■ WORK ITEM
Write out the data exactly, please, and omit the pictures.

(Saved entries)
┏━━

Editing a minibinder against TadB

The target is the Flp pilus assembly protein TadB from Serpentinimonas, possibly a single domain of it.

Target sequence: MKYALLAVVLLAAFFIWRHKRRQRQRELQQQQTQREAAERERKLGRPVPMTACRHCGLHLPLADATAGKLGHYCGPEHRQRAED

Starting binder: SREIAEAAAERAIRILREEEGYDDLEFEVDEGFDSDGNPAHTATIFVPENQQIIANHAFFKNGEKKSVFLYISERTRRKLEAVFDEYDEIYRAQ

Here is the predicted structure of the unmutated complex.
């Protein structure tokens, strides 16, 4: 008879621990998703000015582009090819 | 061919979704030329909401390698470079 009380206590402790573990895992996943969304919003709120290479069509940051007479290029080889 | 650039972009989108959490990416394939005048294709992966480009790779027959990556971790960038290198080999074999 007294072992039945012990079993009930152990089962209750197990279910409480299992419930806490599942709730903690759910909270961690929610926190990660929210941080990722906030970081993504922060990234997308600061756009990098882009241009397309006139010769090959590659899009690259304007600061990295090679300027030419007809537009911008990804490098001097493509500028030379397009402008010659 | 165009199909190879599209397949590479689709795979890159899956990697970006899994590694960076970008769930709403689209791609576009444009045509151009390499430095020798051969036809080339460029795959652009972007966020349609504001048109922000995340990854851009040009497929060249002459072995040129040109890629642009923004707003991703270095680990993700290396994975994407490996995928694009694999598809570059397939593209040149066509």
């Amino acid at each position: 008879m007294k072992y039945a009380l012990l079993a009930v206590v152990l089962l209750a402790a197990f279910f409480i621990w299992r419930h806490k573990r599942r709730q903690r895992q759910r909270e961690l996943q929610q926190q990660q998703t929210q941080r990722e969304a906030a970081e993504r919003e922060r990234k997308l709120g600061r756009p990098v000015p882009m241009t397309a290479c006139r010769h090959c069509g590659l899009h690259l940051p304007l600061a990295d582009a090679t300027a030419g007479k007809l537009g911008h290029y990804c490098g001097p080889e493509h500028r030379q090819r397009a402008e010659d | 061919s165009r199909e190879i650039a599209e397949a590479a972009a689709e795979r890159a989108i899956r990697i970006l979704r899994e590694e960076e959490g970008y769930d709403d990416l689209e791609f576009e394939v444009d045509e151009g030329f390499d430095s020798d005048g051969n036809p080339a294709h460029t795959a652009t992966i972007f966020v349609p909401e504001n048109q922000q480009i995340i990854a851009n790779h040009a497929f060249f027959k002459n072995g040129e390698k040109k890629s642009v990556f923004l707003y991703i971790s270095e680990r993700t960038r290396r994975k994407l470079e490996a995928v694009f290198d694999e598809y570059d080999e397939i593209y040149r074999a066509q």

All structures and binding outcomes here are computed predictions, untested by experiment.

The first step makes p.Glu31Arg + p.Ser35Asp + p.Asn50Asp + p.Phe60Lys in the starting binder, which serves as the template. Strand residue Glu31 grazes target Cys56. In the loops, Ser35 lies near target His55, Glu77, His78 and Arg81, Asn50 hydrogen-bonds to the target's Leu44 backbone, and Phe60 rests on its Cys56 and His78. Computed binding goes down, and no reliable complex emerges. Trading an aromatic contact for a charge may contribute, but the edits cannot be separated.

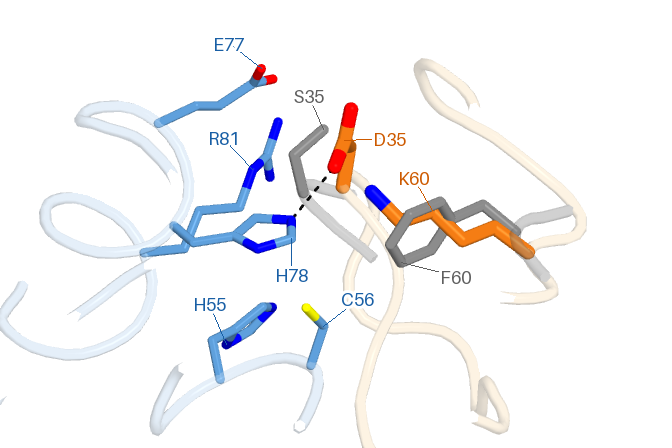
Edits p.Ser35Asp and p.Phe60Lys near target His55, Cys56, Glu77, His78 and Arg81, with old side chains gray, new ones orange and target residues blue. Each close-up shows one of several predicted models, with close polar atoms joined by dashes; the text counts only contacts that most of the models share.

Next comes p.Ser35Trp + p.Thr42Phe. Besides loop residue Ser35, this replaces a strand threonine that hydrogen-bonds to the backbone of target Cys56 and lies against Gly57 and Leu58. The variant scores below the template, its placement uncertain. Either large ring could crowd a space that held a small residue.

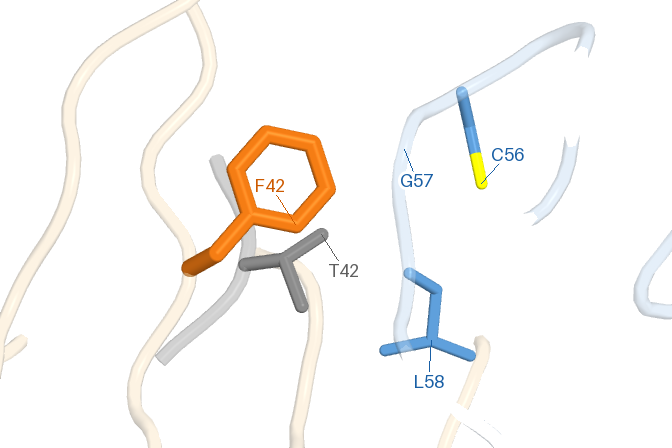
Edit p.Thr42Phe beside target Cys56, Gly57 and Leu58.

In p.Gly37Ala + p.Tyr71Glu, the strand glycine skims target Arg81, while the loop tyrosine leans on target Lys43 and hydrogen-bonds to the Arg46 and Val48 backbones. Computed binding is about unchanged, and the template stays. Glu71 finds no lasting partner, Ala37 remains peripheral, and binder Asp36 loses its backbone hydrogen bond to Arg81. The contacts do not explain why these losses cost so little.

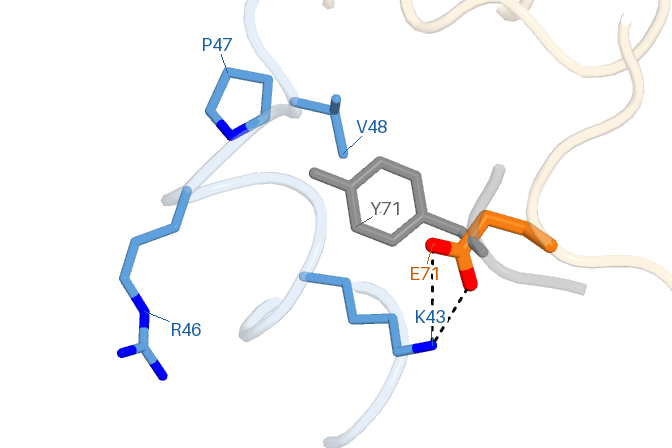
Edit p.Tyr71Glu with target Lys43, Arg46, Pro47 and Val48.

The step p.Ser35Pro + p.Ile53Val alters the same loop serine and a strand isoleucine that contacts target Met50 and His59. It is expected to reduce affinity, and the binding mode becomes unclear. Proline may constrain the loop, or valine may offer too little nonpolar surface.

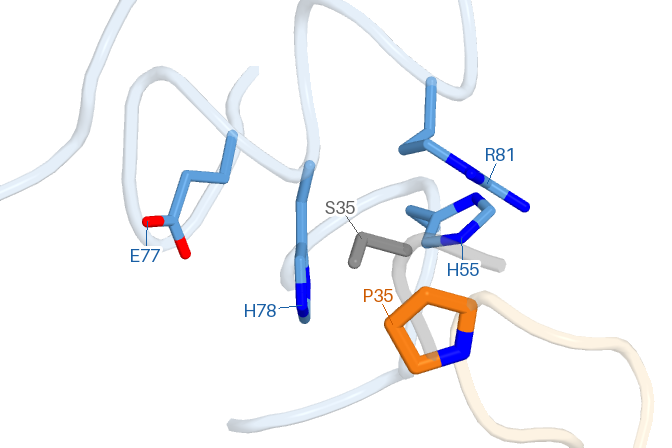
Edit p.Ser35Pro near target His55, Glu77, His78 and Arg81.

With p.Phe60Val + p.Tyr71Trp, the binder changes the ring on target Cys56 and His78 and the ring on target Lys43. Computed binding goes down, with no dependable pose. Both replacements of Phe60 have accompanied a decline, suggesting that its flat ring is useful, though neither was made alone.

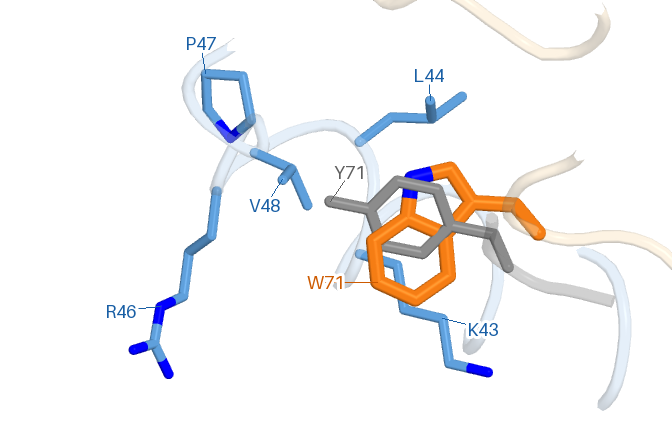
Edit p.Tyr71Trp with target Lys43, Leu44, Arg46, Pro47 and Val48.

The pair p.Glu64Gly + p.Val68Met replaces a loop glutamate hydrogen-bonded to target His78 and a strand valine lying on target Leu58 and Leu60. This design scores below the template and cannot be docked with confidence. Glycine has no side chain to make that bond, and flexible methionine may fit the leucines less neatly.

┗━━

■ ANSWER TO THE EXERCISE
Editing a minibinder against TadB

The target is the Flp pilus assembly protein TadB from Serpentinimonas, possibly a single domain of it.

Target sequence: MKYALLAVVLLAAFFIWRHKRRQRQRELQQQQTQREAAERERKLGRPVPMTACRHCGLHLPLADATAGKLGHYCGPEHRQRAED

Starting binder: SREIAEAAAERAIRILREEEGYDDLEFEVDEGFDSDGNPAHTATIFVPENQQIIANHAFFKNGEKKSVFLYISERTRRKLEAVFDEYDEIYRAQ

Here is the predicted structure of the unmutated complex.
């Protein structure tokens, strides 16, 4: 008879621990998703000015582009090819 | 061919979704030329909401390698470079 009380206590402790573990895992996943969304919003709120290479069509940051007479290029080889 | 650039972009989108959490990416394939005048294709992966480009790779027959990556971790960038290198080999074999 007294072992039945012990079993009930152990089962209750197990279910409480299992419930806490599942709730903690759910909270961690929610926190990660929210941080990722906030970081993504922060990234997308600061756009990098882009241009397309006139010769090959590659899009690259304007600061990295090679300027030419007809537009911008990804490098001097493509500028030379397009402008010659 | 165009199909190879599209397949590479689709795979890159899956990697970006899994590694960076970008769930709403689209791609576009444009045509151009390499430095020798051969036809080339460029795959652009972007966020349609504001048109922000995340990854851009040009497929060249002459072995040129040109890629642009923004707003991703270095680990993700290396994975994407490996995928694009694999598809570059397939593209040149066509």
């Amino acid at each position: 008879m007294k072992y039945a009380l012990l079993a009930v206590v152990l089962l209750a402790a197990f279910f409480i621990w299992r419930h806490k573990r599942r709730q903690r895992q759910r909270e961690l996943q929610q926190q990660q998703t929210q941080r990722e969304a906030a970081e993504r919003e922060r990234k997308l709120g600061r756009p990098v000015p882009m241009t397309a290479c006139r010769h090959c069509g590659l899009h690259l940051p304007l600061a990295d582009a090679t300027a030419g007479k007809l537009g911008h290029y990804c490098g001097p080889e493509h500028r030379q090819r397009a402008e010659d | 061919s165009r199909e190879i650039a599209e397949a590479a972009a689709e795979r890159a989108i899956r990697i970006l979704r899994e590694e960076e959490g970008y769930d709403d990416l689209e791609f576009e394939v444009d045509e151009g030329f390499d430095s020798d005048g051969n036809p080339a294709h460029t795959a652009t992966i972007f966020v349609p909401e504001n048109q922000q480009i995340i990854a851009n790779h040009a497929f060249f027959k002459n072995g040129e390698k040109k890629s642009v990556f923004l707003y991703i971790s270095e680990r993700t960038r290396r994975k994407l470079e490996a995928v694009f290198d694999e598809y570059d080999e397939i593209y040149r074999a066509q």

All structures and binding outcomes here are computed predictions, untested by experiment.

The first step makes p.Glu31Arg + p.Ser35Asp + p.Asn50Asp + p.Phe60Lys in the starting binder, which serves as the template. Strand residue Glu31 grazes target Cys56. In the loops, Ser35 lies near target His55, Glu77, His78 and Arg81, Asn50 hydrogen-bonds to the target's Leu44 backbone, and Phe60 rests on its Cys56 and His78. Computed binding goes down, and no reliable complex emerges. Trading an aromatic contact for a charge may contribute, but the edits cannot be separated.

Edits p.Ser35Asp and p.Phe60Lys near target His55, Cys56, Glu77, His78 and Arg81, with old side chains gray, new ones orange and target residues blue. Each close-up shows one of several predicted models, with close polar atoms joined by dashes; the text counts only contacts that most of the models share.

Next comes p.Ser35Trp + p.Thr42Phe. Besides loop residue Ser35, this replaces a strand threonine that hydrogen-bonds to the backbone of target Cys56 and lies against Gly57 and Leu58. The variant scores below the template, its placement uncertain. Either large ring could crowd a space that held a small residue.

Edit p.Thr42Phe beside target Cys56, Gly57 and Leu58.

In p.Gly37Ala + p.Tyr71Glu, the strand glycine skims target Arg81, while the loop tyrosine leans on target Lys43 and hydrogen-bonds to the Arg46 and Val48 backbones. Computed binding is about unchanged, and the template stays. Glu71 finds no lasting partner, Ala37 remains peripheral, and binder Asp36 loses its backbone hydrogen bond to Arg81. The contacts do not explain why these losses cost so little.

Edit p.Tyr71Glu with target Lys43, Arg46, Pro47 and Val48.

The step p.Ser35Pro + p.Ile53Val alters the same loop serine and a strand isoleucine that contacts target Met50 and His59. It is expected to reduce affinity, and the binding mode becomes unclear. Proline may constrain the loop, or valine may offer too little nonpolar surface.

Edit p.Ser35Pro near target His55, Glu77, His78 and Arg81.

With p.Phe60Val + p.Tyr71Trp, the binder changes the ring on target Cys56 and His78 and the ring on target Lys43. Computed binding goes down, with no dependable pose. Both replacements of Phe60 have accompanied a decline, suggesting that its flat ring is useful, though neither was made alone.

Edit p.Tyr71Trp with target Lys43, Leu44, Arg46, Pro47 and Val48.

The pair p.Glu64Gly + p.Val68Met replaces a loop glutamate hydrogen-bonded to target His78 and a strand valine lying on target Leu58 and Leu60. This design scores below the template and cannot be docked with confidence. Glycine has no side chain to make that bond, and flexible methionine may fit the leucines less neatly.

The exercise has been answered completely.